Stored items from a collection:

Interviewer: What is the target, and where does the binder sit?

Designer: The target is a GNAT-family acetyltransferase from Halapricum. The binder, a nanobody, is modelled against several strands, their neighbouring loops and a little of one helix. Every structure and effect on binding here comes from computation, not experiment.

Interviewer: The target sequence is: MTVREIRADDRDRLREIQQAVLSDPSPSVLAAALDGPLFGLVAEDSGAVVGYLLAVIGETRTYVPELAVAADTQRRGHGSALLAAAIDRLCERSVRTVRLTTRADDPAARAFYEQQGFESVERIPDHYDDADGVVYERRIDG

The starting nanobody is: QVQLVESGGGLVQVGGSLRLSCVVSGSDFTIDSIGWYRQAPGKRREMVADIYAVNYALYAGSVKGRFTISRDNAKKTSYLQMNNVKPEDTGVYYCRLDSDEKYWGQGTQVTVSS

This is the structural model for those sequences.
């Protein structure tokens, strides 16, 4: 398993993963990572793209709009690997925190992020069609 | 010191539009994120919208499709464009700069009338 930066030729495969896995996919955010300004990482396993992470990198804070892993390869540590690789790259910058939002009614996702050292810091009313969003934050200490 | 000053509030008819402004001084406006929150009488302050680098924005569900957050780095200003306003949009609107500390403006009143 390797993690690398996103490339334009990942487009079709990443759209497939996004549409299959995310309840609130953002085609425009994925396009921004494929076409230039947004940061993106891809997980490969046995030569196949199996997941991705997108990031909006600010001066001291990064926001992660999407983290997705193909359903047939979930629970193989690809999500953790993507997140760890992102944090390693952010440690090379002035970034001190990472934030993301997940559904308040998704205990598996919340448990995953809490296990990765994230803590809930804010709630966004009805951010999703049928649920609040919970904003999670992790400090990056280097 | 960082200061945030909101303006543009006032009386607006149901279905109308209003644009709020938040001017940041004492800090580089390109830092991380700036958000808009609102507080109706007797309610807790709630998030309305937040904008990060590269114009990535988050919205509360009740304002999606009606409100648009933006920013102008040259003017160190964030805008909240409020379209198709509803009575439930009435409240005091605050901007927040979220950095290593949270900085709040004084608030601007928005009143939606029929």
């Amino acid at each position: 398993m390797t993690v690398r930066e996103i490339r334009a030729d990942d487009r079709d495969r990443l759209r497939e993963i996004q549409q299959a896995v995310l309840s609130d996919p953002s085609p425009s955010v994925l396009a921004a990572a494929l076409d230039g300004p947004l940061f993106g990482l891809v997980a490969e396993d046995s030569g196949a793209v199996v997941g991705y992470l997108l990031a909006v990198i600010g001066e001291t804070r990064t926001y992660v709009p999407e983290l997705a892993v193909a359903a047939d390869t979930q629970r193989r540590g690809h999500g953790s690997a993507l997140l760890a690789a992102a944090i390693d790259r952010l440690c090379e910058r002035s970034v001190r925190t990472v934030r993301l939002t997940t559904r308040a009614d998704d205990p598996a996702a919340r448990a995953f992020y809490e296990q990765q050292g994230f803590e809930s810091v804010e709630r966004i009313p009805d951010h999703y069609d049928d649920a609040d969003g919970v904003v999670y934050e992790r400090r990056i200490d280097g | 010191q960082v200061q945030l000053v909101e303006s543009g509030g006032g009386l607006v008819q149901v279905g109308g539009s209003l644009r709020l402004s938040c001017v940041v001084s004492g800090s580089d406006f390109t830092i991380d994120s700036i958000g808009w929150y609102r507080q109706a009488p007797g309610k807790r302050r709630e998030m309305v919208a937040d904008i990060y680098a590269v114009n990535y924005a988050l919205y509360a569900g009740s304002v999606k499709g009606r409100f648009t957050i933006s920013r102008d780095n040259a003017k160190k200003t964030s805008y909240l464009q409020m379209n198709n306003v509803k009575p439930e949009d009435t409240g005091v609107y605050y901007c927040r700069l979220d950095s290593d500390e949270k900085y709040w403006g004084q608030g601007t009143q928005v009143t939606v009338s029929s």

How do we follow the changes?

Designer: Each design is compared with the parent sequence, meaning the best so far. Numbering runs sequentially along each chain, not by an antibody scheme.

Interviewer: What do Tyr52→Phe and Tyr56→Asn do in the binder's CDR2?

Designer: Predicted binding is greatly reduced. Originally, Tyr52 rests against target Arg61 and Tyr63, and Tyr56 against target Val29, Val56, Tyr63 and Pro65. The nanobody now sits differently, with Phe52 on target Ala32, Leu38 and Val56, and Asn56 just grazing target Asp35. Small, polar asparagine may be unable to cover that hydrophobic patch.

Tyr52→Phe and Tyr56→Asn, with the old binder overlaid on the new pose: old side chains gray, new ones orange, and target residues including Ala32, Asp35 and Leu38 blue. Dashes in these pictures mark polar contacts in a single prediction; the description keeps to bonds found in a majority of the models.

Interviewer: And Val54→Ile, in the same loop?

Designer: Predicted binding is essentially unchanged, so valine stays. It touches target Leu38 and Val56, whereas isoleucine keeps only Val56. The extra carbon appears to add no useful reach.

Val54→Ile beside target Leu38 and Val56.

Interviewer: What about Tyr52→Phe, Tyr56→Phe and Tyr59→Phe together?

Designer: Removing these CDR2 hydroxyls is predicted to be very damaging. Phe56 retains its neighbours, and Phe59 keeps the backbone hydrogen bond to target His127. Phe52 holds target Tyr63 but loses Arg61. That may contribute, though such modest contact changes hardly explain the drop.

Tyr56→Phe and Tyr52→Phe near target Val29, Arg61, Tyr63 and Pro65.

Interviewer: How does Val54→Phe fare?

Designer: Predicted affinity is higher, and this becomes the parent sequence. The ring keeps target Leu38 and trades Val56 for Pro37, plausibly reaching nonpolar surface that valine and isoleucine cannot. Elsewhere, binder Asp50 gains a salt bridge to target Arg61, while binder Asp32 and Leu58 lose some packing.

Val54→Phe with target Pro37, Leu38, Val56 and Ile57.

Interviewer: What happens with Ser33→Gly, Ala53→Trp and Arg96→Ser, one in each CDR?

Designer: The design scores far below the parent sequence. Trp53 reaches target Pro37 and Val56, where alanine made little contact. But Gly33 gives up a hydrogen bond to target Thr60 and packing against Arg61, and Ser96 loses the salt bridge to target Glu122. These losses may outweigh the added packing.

Action item>
The required output is the entries from their opening line through the line holding "Designer: The target", repeated exactly, with both end lines kept.

Solution for this problem>
Interviewer: What is the target, and where does the binder sit?

Designer: The target is a GNAT-family acetyltransferase from Halapricum. The binder, a nanobody, is modelled against several strands, their neighbouring loops and a little of one helix. Every structure and effect on binding here comes from computation, not experiment.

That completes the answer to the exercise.